Australian men's magazine

People was a fortnightly Australian lad's mag owned by Bauer Media Group.

==Overview==
The magazine had been published since 1950. It is not to be confused with the gossip magazine known by that name in the United States; that magazine is published under the name Who in Australia.

People focused on celebrity interviews and scandal, glamour photography, sex stories sent in by readers, puzzle, crosswords, and a jokes page. The publisher was Bauer Media Pty Ltd. The headquarters was in Sydney.

People was reportedly the first weekly magazine in Australia to feature topless models.

==History==
- 1950s
People was first published in 1950; it covered "everything from news, to scandals, to true crime stories."

- 1970s
Pix, a weekly men's magazine, merged with People in 1972.

- 1980s
People magazine started a "Covergirl of the Year" quest in the early 1980s with Samantha Fox an early winner. The 1985 winner was Carolyn Kent. People had a deliberate policy of searching for "average Aussie birds" from 1985 onwards, trying to veer away from a reliance on U.K. Page 3 girl pictorials (though Page 3 girls still appeared, and indeed, Tracey Coleman was named Covergirl of the year in 1992 and 1994). Mostly scouted by and photographed by Walter Glover, many popular "average" girls became very popular and frequent cover girls. These include Lynda Lewis, Lisa Russell, Narelle Nixon, Melinda Smith, Raquel Samuels, Tanja Adams (real name Tanja Adamiak), and Belinda Harrow (who also appeared as the debut cover–centre of Picture magazine in 1988.

At its peak in the mid-1980s, People sold about 250,000 copies a week and was the fourth biggest-selling weekly magazine in Australia.

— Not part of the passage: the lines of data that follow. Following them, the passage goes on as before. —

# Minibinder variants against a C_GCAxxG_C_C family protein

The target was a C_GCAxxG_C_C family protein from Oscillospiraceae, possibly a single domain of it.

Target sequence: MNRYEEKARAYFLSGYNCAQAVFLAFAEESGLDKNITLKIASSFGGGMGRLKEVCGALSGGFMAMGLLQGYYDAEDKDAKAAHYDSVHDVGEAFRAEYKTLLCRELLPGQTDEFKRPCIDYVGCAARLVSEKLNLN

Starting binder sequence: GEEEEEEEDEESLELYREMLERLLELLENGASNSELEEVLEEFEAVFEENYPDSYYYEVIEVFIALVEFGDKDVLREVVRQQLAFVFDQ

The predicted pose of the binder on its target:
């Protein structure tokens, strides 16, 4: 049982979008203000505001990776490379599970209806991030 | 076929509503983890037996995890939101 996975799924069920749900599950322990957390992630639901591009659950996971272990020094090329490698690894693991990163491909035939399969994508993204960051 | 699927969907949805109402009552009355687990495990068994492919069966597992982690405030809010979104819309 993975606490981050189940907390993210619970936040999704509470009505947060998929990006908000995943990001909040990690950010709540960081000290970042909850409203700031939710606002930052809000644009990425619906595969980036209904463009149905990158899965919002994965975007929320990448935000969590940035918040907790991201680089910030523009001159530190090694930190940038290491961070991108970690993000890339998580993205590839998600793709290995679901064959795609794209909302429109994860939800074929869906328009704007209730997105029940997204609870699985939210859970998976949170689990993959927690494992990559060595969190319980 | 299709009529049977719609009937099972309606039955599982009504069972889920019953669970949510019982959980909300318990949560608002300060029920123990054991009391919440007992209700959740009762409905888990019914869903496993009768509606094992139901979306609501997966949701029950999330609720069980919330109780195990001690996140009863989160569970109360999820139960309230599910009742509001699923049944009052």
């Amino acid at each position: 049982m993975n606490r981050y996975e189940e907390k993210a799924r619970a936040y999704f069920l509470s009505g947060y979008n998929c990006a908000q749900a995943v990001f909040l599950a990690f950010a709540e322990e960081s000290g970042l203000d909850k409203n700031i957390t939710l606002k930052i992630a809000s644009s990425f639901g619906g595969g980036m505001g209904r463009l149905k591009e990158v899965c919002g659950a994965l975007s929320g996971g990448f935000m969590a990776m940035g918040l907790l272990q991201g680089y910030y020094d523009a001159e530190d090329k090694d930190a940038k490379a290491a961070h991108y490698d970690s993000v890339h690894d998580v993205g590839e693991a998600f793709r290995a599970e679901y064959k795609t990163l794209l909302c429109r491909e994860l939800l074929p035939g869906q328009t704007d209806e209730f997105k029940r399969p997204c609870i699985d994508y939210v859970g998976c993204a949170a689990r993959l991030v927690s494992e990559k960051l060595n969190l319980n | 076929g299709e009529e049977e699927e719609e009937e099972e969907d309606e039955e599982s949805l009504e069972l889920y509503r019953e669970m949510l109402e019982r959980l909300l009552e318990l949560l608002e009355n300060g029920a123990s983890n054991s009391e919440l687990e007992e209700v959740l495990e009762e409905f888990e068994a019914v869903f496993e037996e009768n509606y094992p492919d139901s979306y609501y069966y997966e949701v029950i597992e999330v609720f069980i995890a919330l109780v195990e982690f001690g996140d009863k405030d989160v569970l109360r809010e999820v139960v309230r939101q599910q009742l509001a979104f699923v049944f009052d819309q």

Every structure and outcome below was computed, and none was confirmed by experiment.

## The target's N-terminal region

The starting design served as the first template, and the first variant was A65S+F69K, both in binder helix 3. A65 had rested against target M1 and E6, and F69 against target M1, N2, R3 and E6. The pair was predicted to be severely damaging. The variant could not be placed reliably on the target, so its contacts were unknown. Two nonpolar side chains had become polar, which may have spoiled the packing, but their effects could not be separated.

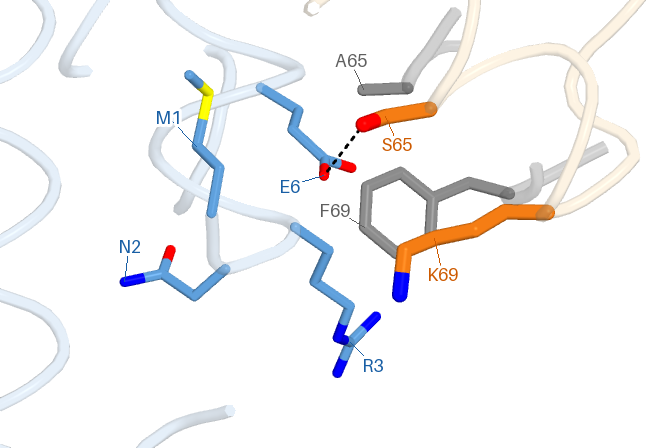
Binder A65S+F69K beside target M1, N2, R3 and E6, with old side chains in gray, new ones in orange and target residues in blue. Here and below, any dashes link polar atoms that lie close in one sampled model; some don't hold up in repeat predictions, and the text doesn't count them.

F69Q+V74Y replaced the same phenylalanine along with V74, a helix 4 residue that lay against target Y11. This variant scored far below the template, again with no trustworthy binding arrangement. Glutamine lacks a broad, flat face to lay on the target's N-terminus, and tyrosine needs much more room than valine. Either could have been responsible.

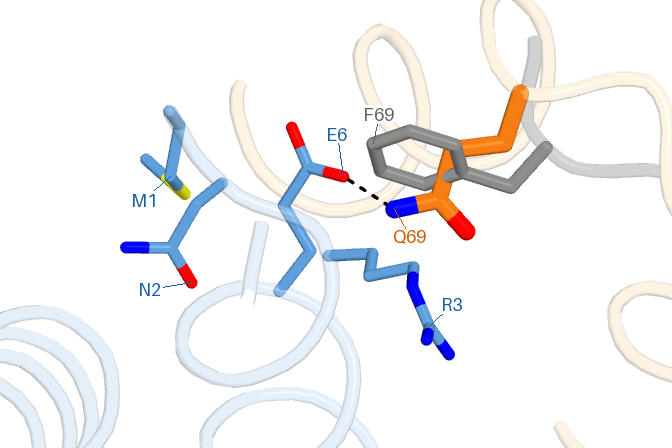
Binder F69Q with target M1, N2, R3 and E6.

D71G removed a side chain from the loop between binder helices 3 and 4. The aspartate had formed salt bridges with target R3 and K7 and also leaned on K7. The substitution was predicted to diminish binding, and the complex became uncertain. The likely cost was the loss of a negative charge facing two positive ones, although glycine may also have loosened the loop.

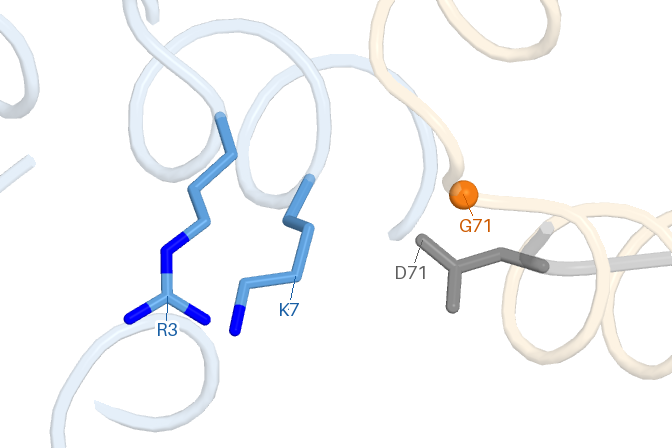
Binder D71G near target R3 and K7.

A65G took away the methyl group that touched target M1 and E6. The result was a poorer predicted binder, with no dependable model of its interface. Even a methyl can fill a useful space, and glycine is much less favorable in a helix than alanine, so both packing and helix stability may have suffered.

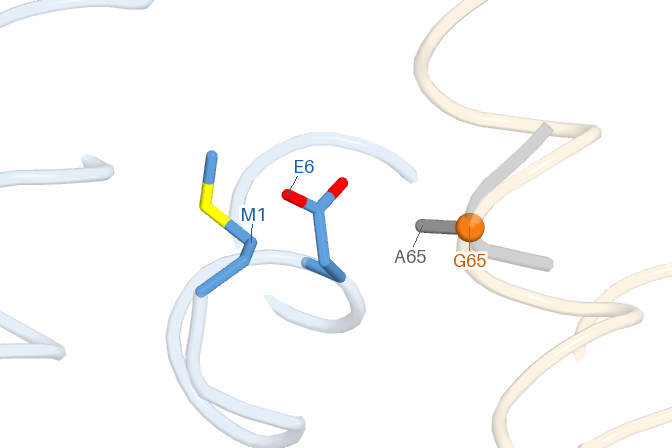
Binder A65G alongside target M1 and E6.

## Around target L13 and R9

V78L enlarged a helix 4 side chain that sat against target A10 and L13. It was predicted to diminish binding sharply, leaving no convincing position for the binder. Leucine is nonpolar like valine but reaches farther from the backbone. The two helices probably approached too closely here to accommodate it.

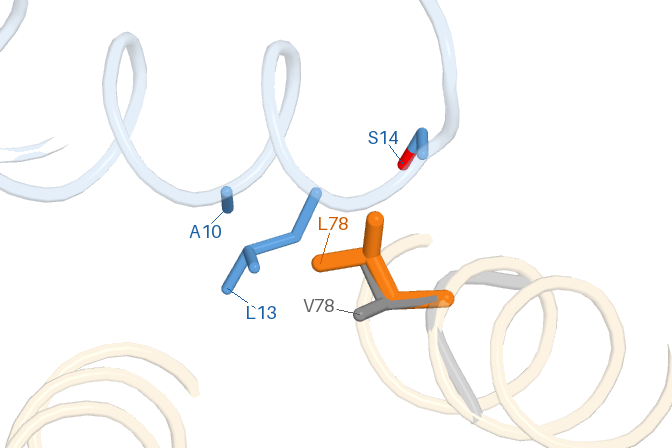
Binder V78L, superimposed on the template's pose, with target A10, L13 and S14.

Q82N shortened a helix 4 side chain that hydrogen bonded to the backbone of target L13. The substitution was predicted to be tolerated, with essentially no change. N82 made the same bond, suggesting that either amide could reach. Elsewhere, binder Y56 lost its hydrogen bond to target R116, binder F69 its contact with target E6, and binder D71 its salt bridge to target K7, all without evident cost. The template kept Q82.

Then editor David Naylor said women were 30 per cent of the magazine's audience: "They liked doing the giant crossword on the train, and the stories were fun. We had a few nipples but it was all very wholesome and non-threatening."

- 1990s
Though published by the same company, People had an early fierce rivalry with The Picture magazine. Many models defected from People to The Picture, and vice versa. In the early 1990s, People followed the lead of The Picture and introduced "Home Girls" – amateur photos sent in by female readers. The Picture was seriously eroding Peoples sales figures by featuring fully nude photos, as opposed to Peoples topless-only stance. In 1992, People fought back, and went fully nude. Gold Coast model Lisa Haslem became a figurehead at this time. Also, it began to feature more celebrities and once again returned to Page three girls or American models. The reliance on Australian talent diminished.

In 1992, the magazine was the subject of controversy for featuring a "woman on all fours in a dog collar" on its cover, which prompted "feminist uni students to protest in the streets." The edition was banned from display by the Office of Film and Literature Classification and withdrawn from newsagents by its publisher.

- 2000s
In October 2000, the Big Pineapple, a tourist attraction on the Sunshine Coast, was used as a backdrop for one of Peoples photo spreads. Its operators claimed that the magazine's team "entered the park without permission" and the photos had "tarnished a squeaky clean reputation". They were reported to have been taking legal action and their lawyers sought a retraction and apology from the magazine.

- 2010s
From January to March 2012, Peoples average sales were fewer than 28,000 copies a week. It was announced on 23 October 2019 that both People and The Picture magazines would cease production at the end of 2019 following being dropped from the shelves of major convenience stores.